On other occasions, she has not been able to pay her rent.
She first had to ask DWP to stop making deductions for her water, electricity and gas debts in December 2014, because they were making it difficult for her to pay her rent.
But the department said the only way it would do so was if she secured permission from her creditors to stop the deductions.
Now she is again being faced with deductions from her employment and support allowance, this time amounting to more than £20 a week, to pay off fuel and water debts.
Even without the deductions, her total income is below the point which the benefit system says is an appropriate minimum level for someone in her circumstances.
She believes the deductions scheme is “immoral”, and that the scheme is putting thousands of disabled and non-disabled claimants under financial pressure.
She is receiving support from law firm Bindmans, including solicitor Emma Varley, and social security barristers Tom Royston and Jenni Richards, for the case against work and pensions secretary Therese Coffey.
She praised their work on the case and said: “I can’t thank my awesome legal team enough.”
Her lawyers argue that the DWP deductions scheme is a breach of two articles of the European Convention on Human Rights – on discrimination, and the right to “peaceful enjoyment of possessions” – and that the scheme means that DWP is acting beyond its legal powers (“ultra vires”).

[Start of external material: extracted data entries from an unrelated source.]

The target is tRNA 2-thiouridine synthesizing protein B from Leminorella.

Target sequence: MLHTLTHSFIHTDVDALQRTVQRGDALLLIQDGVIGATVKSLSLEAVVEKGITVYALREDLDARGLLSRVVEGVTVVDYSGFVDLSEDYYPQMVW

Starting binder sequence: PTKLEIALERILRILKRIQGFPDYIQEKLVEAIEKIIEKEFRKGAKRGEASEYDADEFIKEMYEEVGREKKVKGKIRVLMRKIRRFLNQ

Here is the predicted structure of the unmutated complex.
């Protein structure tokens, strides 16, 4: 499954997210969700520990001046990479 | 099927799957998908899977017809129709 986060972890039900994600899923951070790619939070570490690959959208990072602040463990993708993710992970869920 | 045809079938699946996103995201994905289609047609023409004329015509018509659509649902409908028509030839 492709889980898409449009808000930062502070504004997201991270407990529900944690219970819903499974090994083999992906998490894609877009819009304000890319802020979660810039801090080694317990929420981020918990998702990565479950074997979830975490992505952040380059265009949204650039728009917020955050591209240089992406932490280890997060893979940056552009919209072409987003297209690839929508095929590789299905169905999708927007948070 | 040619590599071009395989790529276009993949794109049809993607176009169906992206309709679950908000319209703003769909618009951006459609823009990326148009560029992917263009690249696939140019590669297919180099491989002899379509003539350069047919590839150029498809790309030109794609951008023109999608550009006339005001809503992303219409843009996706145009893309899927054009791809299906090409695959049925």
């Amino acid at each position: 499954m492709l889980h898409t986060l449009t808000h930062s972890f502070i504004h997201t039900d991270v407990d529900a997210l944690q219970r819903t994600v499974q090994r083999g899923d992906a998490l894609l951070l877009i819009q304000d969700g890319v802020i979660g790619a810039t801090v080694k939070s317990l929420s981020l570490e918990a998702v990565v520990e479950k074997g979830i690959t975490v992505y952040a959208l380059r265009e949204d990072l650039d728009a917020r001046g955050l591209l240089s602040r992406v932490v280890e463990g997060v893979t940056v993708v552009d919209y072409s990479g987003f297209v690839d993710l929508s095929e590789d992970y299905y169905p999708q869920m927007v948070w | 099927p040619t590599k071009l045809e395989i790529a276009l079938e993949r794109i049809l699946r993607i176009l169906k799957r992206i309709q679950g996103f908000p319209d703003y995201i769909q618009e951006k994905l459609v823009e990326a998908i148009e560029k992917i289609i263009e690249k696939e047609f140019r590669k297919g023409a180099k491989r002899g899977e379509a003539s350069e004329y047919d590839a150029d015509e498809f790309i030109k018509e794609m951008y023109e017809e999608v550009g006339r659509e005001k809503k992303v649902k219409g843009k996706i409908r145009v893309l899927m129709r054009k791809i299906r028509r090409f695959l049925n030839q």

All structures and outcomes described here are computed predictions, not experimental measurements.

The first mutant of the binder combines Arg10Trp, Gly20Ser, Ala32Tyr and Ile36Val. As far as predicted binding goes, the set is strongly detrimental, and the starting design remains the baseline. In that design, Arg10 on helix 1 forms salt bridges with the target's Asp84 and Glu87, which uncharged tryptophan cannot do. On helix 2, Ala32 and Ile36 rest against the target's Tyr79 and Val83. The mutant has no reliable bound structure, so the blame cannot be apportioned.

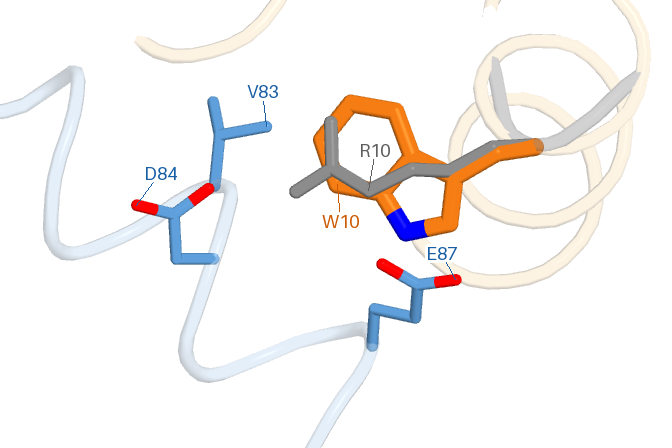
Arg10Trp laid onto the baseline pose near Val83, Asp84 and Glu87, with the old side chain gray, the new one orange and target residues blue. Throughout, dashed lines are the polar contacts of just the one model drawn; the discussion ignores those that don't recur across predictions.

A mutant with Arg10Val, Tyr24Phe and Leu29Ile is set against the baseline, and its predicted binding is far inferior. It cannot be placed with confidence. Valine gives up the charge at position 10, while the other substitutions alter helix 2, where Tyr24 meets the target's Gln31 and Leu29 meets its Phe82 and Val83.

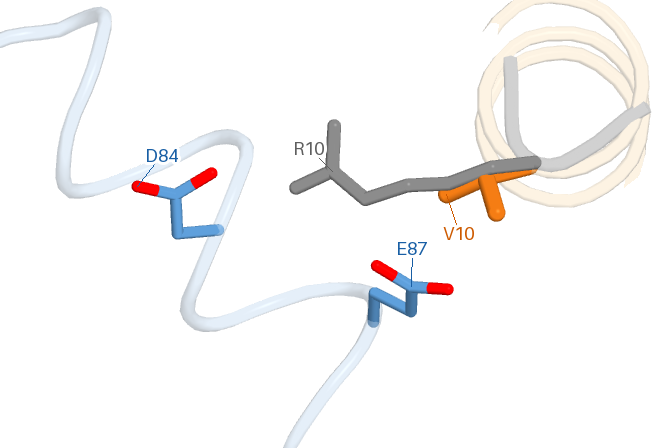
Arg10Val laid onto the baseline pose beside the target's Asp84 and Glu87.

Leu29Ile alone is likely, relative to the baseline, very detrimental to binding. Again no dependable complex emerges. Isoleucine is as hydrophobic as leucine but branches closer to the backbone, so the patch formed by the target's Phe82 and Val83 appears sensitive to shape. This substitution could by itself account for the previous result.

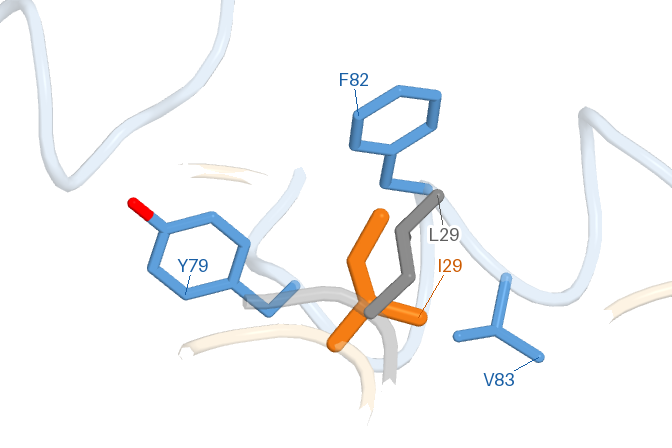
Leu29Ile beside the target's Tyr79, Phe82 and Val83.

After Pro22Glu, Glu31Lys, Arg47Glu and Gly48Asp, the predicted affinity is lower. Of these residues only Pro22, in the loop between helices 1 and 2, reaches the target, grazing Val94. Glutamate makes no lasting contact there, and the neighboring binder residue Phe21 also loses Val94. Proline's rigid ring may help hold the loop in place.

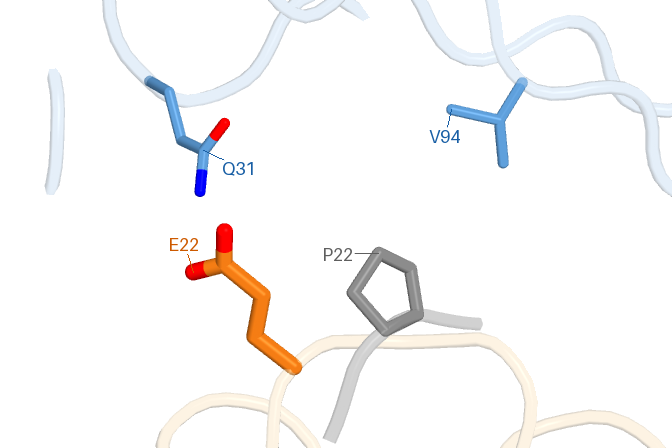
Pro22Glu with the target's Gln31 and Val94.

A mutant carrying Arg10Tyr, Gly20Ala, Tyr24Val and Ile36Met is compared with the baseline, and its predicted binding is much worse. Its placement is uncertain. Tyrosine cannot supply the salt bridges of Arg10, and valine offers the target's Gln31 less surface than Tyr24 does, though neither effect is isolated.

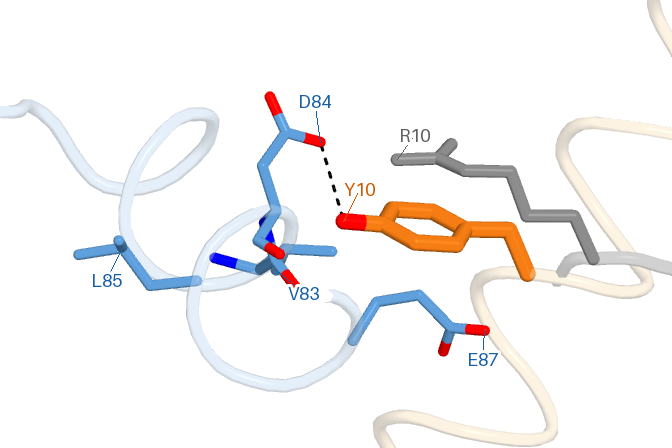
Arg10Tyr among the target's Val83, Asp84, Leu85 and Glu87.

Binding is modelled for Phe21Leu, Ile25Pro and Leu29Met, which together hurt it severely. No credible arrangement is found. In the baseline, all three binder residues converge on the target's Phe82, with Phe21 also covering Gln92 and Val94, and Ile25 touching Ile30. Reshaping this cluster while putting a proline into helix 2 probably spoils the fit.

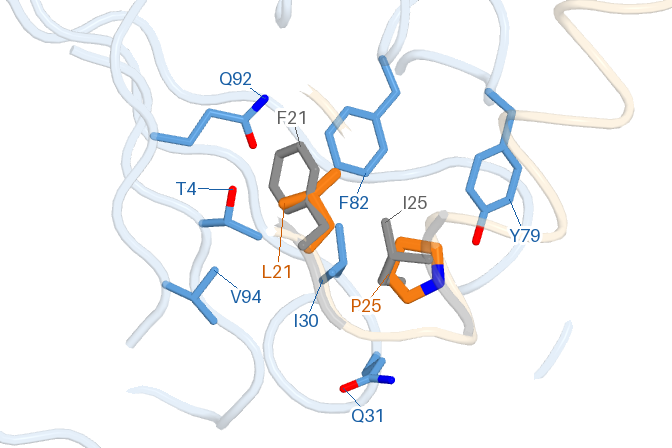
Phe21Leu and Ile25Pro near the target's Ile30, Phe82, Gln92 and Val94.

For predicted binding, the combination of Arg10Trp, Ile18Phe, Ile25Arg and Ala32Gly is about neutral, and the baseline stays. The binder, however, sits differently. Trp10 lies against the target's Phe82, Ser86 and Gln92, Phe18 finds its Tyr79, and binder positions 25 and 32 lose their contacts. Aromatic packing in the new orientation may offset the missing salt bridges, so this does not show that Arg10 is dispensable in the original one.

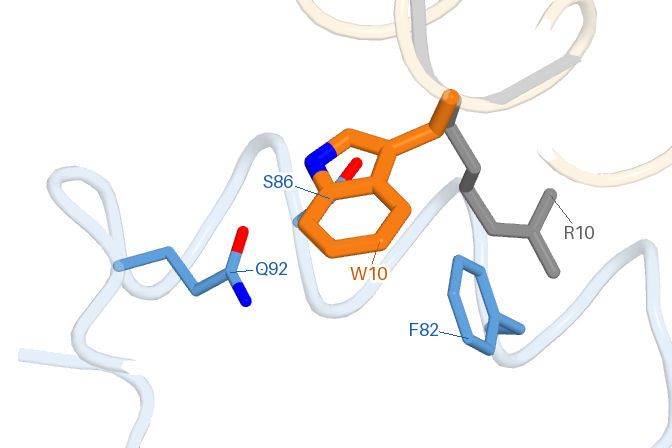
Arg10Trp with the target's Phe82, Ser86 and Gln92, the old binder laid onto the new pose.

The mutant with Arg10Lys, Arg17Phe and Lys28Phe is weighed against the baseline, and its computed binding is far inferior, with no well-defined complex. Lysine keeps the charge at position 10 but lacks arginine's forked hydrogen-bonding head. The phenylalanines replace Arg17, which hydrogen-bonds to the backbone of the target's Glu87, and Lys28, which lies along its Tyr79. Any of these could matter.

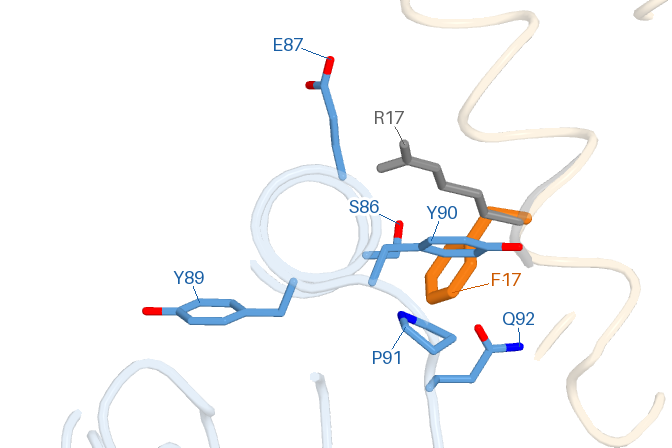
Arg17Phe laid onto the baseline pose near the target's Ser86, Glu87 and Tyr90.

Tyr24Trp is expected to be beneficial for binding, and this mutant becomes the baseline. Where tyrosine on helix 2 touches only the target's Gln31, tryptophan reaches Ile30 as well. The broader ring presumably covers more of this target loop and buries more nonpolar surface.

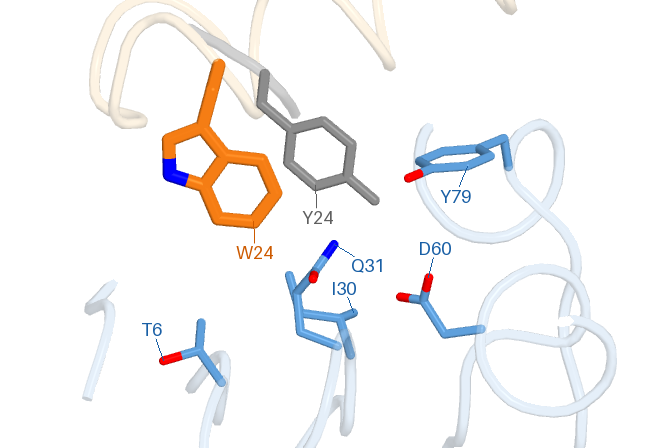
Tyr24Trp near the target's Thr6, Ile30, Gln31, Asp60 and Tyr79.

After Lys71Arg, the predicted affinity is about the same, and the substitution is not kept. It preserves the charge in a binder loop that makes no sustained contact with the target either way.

A date has not yet been set for the hearing.
A DWP spokesperson said: “We cannot comment on active legal proceedings.”
However, DWP claims that its deductions policy strikes a fair balance between a claimant’s need to meet their financial obligations and their ability to ensure they can meet their day-to-day needs.
It also claims that its policy allows it to enforce the payment of court fines, ensure government debt is recovered and safeguard claimants from the potential impact of not repaying debts, such as homelessness or having utilities cut off.
DWP says there are safeguards to ensure deductions are manageable and claimants can contact the department to discuss a possible reduction in their rate of repayment if they are in financial hardship.